Only one stretch of the listing below is wanted. Give it again exactly, from the line with "The starting antibody" through the line with "This is the".

§ **Supplied records**
----------------------------------------
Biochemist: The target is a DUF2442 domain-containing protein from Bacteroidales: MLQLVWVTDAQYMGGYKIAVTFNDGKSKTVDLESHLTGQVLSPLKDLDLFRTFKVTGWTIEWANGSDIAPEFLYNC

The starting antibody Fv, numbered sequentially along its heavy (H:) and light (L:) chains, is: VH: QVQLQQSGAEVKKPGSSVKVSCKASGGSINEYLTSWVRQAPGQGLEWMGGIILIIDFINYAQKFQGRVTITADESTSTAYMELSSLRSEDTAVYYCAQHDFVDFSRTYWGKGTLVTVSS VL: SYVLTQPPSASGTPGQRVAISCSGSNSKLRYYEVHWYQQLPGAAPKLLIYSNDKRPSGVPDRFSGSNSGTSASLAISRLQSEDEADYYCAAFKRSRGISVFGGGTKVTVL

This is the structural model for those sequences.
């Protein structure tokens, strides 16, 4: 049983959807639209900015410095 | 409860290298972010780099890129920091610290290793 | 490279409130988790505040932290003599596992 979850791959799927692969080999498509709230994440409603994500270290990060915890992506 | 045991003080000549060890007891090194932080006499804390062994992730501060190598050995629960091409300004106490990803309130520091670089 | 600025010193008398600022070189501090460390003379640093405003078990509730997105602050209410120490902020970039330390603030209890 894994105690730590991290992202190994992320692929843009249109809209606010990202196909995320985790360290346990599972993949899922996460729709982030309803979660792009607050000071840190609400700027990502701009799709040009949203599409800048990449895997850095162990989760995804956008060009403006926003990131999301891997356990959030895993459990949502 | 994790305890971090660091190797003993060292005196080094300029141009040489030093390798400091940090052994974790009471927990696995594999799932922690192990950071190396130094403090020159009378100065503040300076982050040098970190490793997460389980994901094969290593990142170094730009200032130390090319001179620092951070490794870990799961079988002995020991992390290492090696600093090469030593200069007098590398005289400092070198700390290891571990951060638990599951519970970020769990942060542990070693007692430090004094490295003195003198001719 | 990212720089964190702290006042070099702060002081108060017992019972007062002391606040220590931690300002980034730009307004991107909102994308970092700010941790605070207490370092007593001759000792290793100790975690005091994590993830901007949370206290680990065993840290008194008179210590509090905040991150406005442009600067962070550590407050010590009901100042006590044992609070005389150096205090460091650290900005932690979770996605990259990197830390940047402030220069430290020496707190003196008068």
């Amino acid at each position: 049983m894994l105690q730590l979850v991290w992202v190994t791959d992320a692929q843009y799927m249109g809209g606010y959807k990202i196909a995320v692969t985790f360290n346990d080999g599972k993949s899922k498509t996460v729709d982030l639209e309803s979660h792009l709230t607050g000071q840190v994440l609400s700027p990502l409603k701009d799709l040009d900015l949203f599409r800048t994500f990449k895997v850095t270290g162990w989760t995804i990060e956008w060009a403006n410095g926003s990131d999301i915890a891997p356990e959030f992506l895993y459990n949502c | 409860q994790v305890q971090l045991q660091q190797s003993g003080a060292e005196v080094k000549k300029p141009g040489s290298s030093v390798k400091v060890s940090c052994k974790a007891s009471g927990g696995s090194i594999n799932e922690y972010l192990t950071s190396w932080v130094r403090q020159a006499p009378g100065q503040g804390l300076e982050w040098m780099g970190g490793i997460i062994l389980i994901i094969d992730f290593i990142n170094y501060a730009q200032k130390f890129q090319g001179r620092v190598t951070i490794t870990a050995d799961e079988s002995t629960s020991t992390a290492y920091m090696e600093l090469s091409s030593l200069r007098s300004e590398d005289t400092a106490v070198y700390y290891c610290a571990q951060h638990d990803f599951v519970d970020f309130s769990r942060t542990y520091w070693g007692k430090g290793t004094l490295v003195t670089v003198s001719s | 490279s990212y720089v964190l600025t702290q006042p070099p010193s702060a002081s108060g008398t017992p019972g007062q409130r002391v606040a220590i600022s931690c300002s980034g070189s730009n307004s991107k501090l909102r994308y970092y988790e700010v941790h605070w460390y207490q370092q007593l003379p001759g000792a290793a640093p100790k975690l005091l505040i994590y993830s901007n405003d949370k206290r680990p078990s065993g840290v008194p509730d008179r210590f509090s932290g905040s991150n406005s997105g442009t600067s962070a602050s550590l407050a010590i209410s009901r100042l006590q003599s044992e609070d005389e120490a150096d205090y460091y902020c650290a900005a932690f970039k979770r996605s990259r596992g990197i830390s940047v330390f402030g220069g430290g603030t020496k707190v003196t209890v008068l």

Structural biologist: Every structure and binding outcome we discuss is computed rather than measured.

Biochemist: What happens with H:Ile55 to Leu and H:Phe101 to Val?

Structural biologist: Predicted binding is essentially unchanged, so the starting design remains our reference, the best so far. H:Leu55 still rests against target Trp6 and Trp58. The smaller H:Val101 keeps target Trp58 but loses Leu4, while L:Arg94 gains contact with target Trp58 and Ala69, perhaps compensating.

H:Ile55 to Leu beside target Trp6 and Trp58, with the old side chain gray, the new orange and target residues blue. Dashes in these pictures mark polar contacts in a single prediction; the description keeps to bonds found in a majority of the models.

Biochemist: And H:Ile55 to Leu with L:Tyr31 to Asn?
----------------------------------------
§ **Result below**
The starting antibody Fv, numbered sequentially along its heavy (H:) and light (L:) chains, is: VH: QVQLQQSGAEVKKPGSSVKVSCKASGGSINEYLTSWVRQAPGQGLEWMGGIILIIDFINYAQKFQGRVTITADESTSTAYMELSSLRSEDTAVYYCAQHDFVDFSRTYWGKGTLVTVSS VL: SYVLTQPPSASGTPGQRVAISCSGSNSKLRYYEVHWYQQLPGAAPKLLIYSNDKRPSGVPDRFSGSNSGTSASLAISRLQSEDEADYYCAAFKRSRGISVFGGGTKVTVL

This is the structural model for those sequences.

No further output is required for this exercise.